The beneficiary forms for the accounts were changed prior to the execution of the will, but they named the husband as the beneficiary rather than the trust that was to be created through the terms of her will. Shortly after her will was drafted and the beneficiary forms were changed, the mother died. The sons met with the defendant to discuss the terms of the will. At the meeting, the defendant told the plaintiffs that he would pay off the house and the credit cards as directed by their mother and then distribute the remaining assets with one-third to each one of them.
Unfortunately, sometime after this meeting, the defendant met the twenty-three year-old love of his life named Kayla and all bets were off. During the course of the whirlwind romance, marriage, and eventual divorce, the defendant neglected to pay off the mortgage, credit cards, or the plaintiffs. By the time the suit was brought, he had filed bankruptcy and the marital home was in foreclosure.
The plaintiffs sued to set aside the will and the change in beneficiary forms. They later added claims for breach of fiduciary duty and conversion. At trial, the defendant testified that a week after the wife’s will was completed, she changed her mind and told the defendant that she wanted him to keep all of the money for himself, which is why he was listed individually as the beneficiary. The trial court ruled that the change of beneficiary forms named the defendant as beneficiary in his role as trustee rather than in his individual capacity and that the change was made to further the mother’s intention to pay off debts and distribute money to her sons. The court also noted that the defendant even admitted this was his wife’s intent. The court imposed a resulting trust and a constructive trust on funds received through the beneficiary forms on the wife’s accounts. The court also held that the defendant breached his common law duty to the sons and that the defendant would be unjustly enriched if allowed to keep all of the assets. The trial court ruled in favor of the plaintiffs in the amount of $94,663.04 each.
The defendant appealed. His primary argument was that the beneficiary forms listing him as the sole beneficiary were unambiguous and the court erred in reviewing extrinsic evidence to alter the written terms of the forms. The appellate court agreed that the change of beneficiary forms had a “latent ambiguity” because the language did not miss the wife’s clearly established intent as expressed in her will. Because there was ambiguity, the trial court was correct in using extrinsic evidence to construe the wife’s intent in regards to the capacity by which the defendant was named beneficiary.

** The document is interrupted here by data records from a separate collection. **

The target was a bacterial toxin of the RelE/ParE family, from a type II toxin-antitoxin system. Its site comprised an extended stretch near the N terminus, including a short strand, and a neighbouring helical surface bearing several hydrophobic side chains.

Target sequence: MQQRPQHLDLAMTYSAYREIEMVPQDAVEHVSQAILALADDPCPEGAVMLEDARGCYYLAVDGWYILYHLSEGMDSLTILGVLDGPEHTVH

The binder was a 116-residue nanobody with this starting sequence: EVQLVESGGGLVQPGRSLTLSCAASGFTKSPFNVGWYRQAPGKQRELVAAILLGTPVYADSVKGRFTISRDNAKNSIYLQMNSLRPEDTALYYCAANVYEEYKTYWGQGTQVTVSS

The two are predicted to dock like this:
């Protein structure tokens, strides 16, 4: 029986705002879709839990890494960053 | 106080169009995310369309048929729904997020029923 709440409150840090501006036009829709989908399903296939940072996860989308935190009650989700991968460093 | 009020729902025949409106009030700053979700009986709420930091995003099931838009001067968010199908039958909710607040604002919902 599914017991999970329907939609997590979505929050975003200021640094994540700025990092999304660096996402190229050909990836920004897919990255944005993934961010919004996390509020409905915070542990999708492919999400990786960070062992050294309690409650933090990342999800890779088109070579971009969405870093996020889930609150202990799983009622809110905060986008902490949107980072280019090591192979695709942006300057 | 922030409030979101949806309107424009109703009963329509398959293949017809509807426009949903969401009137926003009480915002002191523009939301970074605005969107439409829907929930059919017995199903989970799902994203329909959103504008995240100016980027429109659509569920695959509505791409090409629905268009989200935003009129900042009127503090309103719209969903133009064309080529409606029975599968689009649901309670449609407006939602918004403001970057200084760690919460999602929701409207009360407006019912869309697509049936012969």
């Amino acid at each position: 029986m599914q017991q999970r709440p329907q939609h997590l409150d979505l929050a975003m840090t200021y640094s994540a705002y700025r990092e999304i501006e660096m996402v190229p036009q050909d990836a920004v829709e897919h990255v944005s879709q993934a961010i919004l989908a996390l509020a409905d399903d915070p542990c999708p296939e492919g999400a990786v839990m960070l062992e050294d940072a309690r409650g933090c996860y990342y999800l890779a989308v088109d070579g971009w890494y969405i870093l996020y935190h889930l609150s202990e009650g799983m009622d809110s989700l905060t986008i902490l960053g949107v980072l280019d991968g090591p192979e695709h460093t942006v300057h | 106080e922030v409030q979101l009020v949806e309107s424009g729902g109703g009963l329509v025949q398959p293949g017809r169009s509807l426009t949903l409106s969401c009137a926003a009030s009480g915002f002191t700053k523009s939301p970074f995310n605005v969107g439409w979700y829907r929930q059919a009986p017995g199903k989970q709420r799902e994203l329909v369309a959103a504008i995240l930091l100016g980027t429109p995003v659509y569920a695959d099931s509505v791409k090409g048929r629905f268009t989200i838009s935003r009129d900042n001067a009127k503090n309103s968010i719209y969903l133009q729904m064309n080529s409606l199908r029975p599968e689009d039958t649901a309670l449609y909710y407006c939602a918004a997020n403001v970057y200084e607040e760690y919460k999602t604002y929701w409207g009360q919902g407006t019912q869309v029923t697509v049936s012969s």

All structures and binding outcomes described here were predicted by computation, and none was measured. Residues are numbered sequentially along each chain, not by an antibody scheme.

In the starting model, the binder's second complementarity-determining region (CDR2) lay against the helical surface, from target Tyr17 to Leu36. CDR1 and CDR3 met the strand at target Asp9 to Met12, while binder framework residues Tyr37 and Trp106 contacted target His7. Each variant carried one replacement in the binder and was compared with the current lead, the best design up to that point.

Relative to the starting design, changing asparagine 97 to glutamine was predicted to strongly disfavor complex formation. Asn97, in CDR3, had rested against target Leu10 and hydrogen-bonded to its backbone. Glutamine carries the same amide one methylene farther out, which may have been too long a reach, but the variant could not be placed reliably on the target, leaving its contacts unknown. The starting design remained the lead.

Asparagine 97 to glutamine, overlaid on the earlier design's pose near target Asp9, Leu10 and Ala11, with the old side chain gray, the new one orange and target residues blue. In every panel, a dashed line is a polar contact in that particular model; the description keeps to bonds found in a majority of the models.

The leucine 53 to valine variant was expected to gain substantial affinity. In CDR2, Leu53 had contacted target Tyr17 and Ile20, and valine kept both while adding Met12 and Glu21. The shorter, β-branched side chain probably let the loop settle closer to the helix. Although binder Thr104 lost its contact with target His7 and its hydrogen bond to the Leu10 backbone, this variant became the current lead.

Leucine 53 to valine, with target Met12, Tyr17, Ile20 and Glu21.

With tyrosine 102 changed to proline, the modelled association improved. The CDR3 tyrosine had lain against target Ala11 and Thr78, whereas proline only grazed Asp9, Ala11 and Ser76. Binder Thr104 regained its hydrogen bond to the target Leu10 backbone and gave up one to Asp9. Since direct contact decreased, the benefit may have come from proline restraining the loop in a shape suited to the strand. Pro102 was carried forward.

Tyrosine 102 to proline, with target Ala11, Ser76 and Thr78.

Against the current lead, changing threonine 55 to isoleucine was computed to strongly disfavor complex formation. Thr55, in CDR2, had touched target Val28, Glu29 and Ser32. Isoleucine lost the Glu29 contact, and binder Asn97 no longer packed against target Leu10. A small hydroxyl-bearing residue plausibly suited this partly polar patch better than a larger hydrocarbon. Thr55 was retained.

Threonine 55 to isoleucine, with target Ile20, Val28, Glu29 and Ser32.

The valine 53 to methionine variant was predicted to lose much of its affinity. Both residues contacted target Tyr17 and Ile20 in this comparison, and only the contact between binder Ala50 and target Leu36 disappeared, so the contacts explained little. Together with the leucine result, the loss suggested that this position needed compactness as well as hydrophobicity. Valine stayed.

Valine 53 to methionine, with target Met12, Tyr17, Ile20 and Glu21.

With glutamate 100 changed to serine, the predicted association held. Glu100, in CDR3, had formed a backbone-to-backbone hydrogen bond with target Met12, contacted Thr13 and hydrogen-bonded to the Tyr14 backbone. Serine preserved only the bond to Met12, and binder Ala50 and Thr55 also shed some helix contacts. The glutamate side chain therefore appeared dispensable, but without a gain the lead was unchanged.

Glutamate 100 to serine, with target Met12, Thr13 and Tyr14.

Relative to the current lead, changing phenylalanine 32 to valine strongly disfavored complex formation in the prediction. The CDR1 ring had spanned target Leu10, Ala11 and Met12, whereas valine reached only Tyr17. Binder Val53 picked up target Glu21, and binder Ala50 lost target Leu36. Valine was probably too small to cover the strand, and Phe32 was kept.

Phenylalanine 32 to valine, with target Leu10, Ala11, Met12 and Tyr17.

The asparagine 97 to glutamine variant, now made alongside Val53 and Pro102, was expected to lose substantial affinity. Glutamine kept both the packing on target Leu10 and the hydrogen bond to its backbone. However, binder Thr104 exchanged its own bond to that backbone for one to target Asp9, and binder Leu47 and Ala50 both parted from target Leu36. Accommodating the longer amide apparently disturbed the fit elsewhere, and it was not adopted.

The appellate court also upheld the constructive trust to enforce the terms of the wife’s written will. The plaintiffs established that the trust was not created based on their expectancy to inherit from their mother, which would not be permitted, but through the expressly stated intent of her will in regards to the distribution of her assets.
The appellate court also upheld the trial court’s determination that a resulting trust was created. The court agreed with the defendant that the general rule is that when there is a reasonable theory that would allow the legal title to stand, no trust will be declared. But, the court held that in this situation, there was an express intention by the wife to create a trust to distribute the assets according to her instructions, and the beneficiary forms were titled in the defendant’s name to pool the assets and distribute according to her will.
The court also upheld the trial court’s determination that the defendant breached his fiduciary duties to the plaintiffs upon the establishment of a resulting trust. The plaintiffs proved the existence of a resulting trust. Instead of acting in the interest of the plaintiffs, however, the defendant spent all of the money placed into his hands as trustee.
This case is one more reminder of why it is important for practitioners and all involved to ensure all beneficiary forms and other changes are made timely and correctly. It is possible that if the beneficiary forms had been clearly drafted, this matter would not have been necessary.
Monsma v. Anderson, No. 2-1008, 2013 Iowa App. LEXIS 10 (Iowa Ct. App. Jan. 9, 2013).